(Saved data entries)
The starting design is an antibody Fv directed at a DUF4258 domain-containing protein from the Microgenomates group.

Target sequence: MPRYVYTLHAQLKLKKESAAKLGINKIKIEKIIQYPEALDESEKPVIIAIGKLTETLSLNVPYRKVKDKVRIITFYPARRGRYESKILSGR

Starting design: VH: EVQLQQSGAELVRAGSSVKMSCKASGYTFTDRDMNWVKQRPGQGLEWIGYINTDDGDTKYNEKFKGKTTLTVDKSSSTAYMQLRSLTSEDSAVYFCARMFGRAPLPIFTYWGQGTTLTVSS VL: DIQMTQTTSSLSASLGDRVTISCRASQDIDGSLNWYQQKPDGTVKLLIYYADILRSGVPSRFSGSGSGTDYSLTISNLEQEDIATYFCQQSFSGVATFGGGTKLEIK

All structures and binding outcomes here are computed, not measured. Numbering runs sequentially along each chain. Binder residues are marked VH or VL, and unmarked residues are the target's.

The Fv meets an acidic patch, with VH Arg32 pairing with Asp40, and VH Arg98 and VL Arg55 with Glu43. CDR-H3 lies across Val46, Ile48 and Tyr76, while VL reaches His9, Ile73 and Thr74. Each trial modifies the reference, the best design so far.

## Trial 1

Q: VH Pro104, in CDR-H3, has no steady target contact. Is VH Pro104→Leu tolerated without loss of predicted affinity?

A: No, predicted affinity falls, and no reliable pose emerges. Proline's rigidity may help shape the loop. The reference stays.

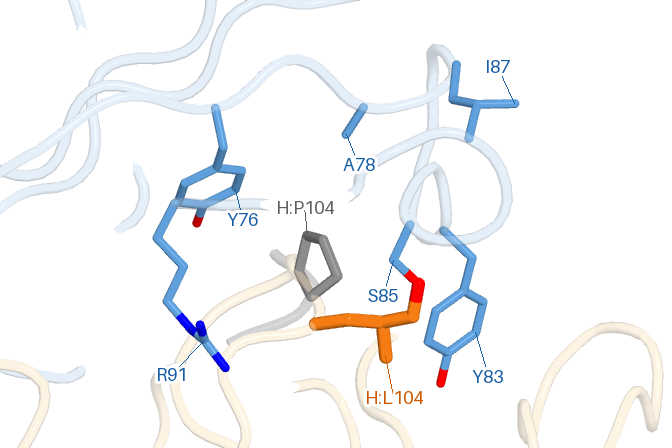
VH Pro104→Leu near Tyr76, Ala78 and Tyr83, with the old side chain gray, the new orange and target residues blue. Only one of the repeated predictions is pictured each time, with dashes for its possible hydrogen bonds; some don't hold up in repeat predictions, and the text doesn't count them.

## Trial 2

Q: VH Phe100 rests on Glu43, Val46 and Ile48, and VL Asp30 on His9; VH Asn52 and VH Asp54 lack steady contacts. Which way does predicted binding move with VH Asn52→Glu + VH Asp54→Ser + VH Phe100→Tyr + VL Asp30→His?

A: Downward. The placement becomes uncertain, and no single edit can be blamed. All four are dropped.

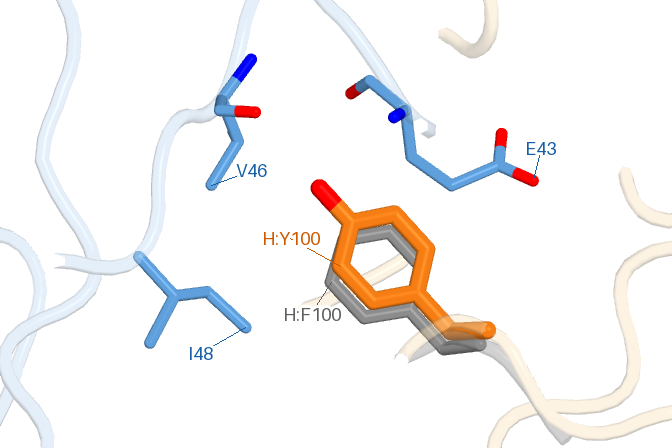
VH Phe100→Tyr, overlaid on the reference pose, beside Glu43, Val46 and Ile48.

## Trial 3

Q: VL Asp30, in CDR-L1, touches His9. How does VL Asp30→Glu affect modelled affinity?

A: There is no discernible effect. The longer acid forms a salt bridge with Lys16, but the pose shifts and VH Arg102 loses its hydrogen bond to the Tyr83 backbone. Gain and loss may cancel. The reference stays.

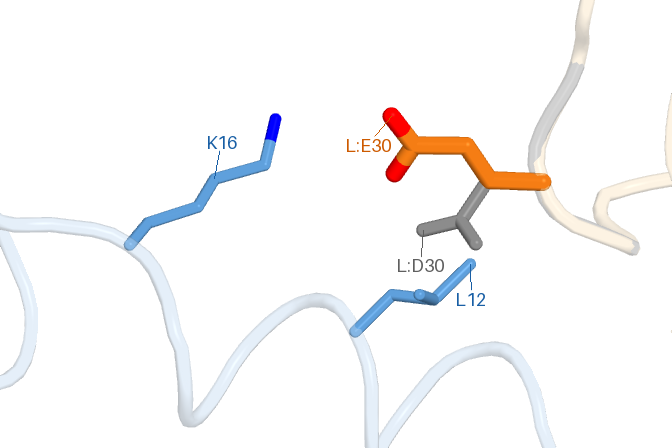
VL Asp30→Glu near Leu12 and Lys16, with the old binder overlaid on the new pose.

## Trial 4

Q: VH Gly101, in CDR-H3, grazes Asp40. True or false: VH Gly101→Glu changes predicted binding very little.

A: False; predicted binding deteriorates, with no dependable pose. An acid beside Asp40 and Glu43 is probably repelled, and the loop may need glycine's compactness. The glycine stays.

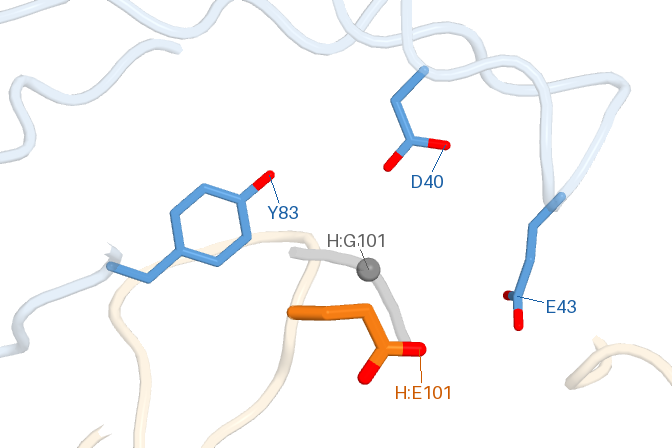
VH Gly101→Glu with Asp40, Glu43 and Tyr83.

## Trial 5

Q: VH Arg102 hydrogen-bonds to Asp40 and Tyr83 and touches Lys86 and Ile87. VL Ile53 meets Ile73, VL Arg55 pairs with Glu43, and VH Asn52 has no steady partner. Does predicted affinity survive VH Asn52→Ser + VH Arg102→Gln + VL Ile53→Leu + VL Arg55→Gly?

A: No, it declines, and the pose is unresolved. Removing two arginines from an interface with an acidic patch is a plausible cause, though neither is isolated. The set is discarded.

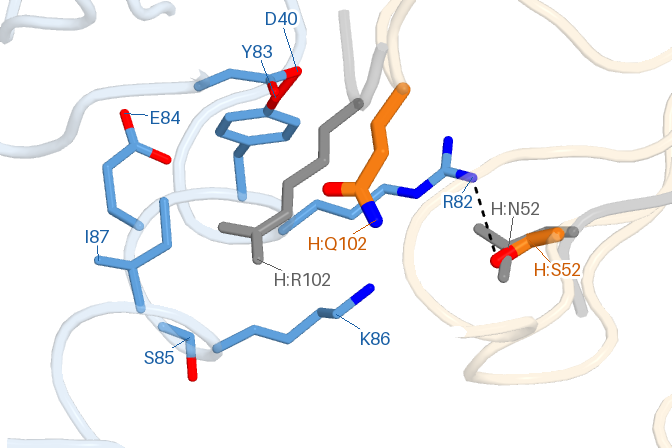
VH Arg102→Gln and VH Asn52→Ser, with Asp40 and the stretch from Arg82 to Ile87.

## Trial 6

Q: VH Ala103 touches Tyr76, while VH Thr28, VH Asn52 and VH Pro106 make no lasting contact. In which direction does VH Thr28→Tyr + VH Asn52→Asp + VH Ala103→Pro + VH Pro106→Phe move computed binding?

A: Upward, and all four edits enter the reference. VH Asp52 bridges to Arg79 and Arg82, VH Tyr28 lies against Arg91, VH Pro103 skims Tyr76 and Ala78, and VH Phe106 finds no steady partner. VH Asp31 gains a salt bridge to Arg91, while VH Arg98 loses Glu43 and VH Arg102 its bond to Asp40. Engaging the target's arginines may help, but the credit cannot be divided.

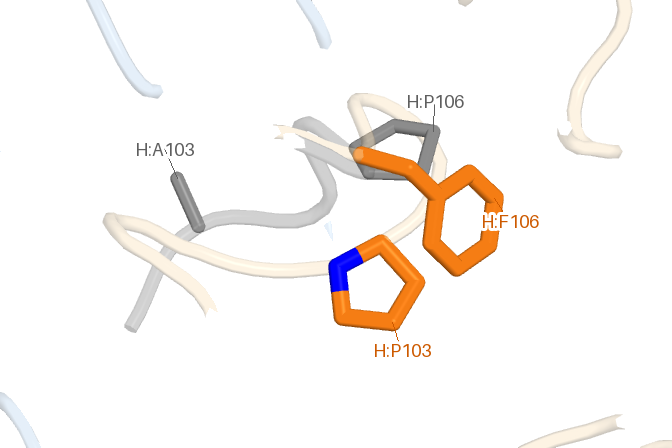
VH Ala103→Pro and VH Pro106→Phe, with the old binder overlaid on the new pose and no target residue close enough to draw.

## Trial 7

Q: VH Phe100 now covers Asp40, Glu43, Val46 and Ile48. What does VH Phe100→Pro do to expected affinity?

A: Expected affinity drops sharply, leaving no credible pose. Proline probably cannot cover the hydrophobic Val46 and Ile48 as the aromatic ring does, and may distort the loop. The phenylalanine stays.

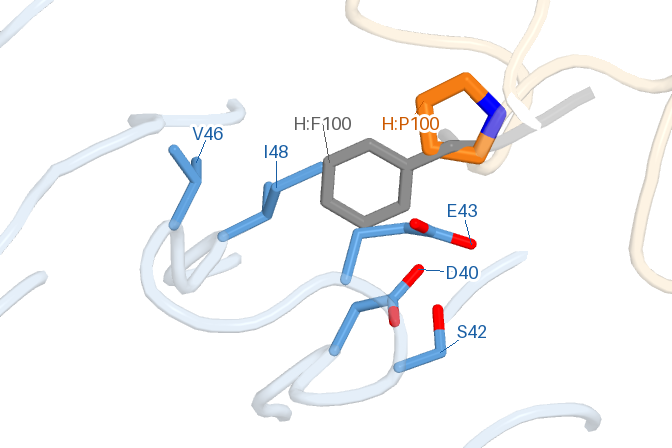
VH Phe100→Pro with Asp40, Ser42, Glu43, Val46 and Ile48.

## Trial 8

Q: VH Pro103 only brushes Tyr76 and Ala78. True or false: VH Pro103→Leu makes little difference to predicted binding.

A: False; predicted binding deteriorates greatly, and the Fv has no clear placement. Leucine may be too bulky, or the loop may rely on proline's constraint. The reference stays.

WHAT TO PRODUCE:
Which lines of the data hold the string "loss"? Return each of them.

RESULT OF THE TASK:
Q: VH Pro104, in CDR-H3, has no steady target contact. Is VH Pro104→Leu tolerated without loss of predicted affinity?
A: There is no discernible effect. The longer acid forms a salt bridge with Lys16, but the pose shifts and VH Arg102 loses its hydrogen bond to the Tyr83 backbone. Gain and loss may cancel. The reference stays.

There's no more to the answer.